[Dataset entries]
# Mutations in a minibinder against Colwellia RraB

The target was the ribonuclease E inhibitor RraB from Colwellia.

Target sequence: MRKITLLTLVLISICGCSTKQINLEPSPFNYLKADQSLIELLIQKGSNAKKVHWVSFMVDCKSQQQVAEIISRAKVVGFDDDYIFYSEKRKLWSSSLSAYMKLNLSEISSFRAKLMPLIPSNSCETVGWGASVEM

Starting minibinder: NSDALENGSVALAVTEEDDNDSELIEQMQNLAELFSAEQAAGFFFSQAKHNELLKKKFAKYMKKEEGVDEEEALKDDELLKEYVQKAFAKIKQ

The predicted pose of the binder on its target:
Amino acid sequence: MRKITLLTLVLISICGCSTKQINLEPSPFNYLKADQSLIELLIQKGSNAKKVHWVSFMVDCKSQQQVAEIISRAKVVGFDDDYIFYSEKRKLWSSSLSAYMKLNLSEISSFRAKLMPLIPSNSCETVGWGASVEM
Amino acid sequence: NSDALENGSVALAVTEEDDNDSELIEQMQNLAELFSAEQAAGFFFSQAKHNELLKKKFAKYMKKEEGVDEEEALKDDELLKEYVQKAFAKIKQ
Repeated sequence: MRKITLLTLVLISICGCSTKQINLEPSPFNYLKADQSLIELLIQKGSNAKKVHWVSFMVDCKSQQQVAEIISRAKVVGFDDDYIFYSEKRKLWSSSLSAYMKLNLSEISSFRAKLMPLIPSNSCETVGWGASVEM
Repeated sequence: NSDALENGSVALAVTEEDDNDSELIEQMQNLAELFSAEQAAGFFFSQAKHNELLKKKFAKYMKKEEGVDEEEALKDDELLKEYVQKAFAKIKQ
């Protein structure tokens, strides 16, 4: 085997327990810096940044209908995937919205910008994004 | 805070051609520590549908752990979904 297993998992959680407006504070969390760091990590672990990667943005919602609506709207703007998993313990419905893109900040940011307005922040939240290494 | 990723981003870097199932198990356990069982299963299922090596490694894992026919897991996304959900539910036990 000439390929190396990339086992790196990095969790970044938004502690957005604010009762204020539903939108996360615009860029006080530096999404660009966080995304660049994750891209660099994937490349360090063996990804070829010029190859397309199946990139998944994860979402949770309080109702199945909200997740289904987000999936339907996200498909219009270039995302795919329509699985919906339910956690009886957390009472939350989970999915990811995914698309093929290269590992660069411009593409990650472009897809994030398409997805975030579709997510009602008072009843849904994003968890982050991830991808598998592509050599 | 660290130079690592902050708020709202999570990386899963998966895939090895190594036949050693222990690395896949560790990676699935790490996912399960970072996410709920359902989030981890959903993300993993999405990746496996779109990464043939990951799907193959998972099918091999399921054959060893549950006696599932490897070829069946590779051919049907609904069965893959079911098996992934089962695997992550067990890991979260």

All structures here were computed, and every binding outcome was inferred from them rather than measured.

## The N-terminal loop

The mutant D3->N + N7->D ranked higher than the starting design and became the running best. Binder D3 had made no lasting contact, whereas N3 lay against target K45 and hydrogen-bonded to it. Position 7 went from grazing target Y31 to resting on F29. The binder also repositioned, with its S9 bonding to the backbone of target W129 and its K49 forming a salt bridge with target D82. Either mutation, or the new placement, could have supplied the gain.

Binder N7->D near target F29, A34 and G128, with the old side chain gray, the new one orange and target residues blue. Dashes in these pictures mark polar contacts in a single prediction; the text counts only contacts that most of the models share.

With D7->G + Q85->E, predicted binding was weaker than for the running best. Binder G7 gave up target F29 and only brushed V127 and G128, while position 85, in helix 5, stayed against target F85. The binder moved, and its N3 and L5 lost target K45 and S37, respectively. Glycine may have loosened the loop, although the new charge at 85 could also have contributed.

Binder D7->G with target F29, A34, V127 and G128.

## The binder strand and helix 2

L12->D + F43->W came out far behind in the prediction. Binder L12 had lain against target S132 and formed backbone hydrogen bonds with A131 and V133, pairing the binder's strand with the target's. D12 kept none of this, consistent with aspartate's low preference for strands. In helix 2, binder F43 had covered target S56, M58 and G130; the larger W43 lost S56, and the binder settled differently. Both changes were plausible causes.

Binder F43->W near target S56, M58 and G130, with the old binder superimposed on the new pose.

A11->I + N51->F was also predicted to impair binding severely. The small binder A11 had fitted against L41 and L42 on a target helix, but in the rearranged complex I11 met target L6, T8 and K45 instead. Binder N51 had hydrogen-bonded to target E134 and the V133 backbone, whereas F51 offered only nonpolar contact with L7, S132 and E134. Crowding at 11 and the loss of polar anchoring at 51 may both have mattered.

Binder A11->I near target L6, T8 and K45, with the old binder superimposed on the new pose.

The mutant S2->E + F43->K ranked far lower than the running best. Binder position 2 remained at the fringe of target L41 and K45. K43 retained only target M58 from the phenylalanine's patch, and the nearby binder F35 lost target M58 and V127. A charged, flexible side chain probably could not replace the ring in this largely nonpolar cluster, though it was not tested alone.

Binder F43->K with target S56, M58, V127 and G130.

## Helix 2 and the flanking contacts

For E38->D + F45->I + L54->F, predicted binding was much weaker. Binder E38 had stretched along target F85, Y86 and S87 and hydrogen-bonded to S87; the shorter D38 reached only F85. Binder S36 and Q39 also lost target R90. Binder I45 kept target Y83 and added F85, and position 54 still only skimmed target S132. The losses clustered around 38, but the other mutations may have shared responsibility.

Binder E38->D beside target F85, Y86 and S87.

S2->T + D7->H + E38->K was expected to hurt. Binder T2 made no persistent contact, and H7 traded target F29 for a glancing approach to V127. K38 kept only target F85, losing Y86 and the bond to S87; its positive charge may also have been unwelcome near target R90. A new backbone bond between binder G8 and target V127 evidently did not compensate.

→ **Work instruction**:
Write out, word for word, the line containing "Binder E38->D beside target F85, Y86 and S87." and all the lines after it in the entries above, and nothing more.

→ **Solution to this task**:
Binder E38->D beside target F85, Y86 and S87.

S2->T + D7->H + E38->K was expected to hurt. Binder T2 made no persistent contact, and H7 traded target F29 for a glancing approach to V127. K38 kept only target F85, losing Y86 and the bond to S87; its positive charge may also have been unwelcome near target R90. A new backbone bond between binder G8 and target V127 evidently did not compensate.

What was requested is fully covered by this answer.